Problem statement – Begin at the line bearing "Y109->F beside target". Transcribe it and all subsequent lines of the material below exactly, and nothing more.

Supplied data –
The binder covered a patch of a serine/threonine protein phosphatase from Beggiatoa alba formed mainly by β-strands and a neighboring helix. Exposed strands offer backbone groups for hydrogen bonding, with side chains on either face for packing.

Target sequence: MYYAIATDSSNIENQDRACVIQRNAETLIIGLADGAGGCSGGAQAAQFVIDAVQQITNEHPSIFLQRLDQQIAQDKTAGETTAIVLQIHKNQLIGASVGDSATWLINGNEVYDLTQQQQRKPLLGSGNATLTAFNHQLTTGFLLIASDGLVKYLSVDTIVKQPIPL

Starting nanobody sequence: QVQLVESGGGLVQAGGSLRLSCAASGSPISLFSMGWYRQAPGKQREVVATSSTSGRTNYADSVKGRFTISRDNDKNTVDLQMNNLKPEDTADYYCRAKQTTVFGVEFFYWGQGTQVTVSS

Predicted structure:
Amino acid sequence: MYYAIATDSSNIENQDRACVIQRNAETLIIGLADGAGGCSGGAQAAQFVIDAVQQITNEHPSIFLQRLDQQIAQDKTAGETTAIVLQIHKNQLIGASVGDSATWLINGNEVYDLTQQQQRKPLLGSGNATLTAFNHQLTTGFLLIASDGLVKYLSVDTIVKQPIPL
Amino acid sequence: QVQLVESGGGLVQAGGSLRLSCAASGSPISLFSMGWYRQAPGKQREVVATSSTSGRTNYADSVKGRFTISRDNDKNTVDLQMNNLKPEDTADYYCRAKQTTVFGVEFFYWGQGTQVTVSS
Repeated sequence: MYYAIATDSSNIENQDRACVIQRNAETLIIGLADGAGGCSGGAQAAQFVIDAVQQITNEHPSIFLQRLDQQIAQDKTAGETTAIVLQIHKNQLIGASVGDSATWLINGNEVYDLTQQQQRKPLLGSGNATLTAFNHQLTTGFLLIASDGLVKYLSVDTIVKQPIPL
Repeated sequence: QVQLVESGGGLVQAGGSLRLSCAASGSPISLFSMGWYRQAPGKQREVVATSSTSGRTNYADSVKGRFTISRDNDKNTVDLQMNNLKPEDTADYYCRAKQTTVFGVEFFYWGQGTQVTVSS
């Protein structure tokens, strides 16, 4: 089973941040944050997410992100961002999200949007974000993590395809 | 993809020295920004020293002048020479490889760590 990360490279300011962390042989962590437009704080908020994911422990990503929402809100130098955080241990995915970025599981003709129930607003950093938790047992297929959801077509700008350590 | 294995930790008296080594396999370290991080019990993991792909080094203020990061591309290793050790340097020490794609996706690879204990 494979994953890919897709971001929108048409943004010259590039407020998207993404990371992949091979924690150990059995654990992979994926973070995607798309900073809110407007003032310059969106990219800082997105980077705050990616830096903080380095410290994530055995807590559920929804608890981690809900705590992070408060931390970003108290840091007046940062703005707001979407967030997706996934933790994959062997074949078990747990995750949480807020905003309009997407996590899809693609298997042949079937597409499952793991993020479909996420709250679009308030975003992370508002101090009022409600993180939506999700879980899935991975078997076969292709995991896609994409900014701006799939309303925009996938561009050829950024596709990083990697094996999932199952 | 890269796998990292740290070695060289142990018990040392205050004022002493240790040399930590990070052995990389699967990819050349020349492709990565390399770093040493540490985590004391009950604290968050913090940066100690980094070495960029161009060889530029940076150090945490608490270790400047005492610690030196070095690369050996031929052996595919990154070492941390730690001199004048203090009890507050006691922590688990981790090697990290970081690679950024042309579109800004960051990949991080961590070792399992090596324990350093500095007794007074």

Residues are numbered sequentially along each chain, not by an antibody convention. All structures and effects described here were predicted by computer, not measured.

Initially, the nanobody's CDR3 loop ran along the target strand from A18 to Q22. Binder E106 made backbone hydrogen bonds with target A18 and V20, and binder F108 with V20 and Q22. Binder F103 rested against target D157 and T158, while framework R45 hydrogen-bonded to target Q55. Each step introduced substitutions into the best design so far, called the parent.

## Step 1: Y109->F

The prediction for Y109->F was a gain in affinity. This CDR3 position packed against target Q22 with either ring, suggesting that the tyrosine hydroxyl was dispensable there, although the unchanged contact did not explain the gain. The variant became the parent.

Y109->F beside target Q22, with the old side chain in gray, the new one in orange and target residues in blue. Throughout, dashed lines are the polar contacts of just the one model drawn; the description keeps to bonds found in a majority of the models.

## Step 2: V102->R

Task solution –
Y109->F beside target Q22, with the old side chain in gray, the new one in orange and target residues in blue. Throughout, dashed lines are the polar contacts of just the one model drawn; the description keeps to bonds found in a majority of the models.

## Step 2: V102->R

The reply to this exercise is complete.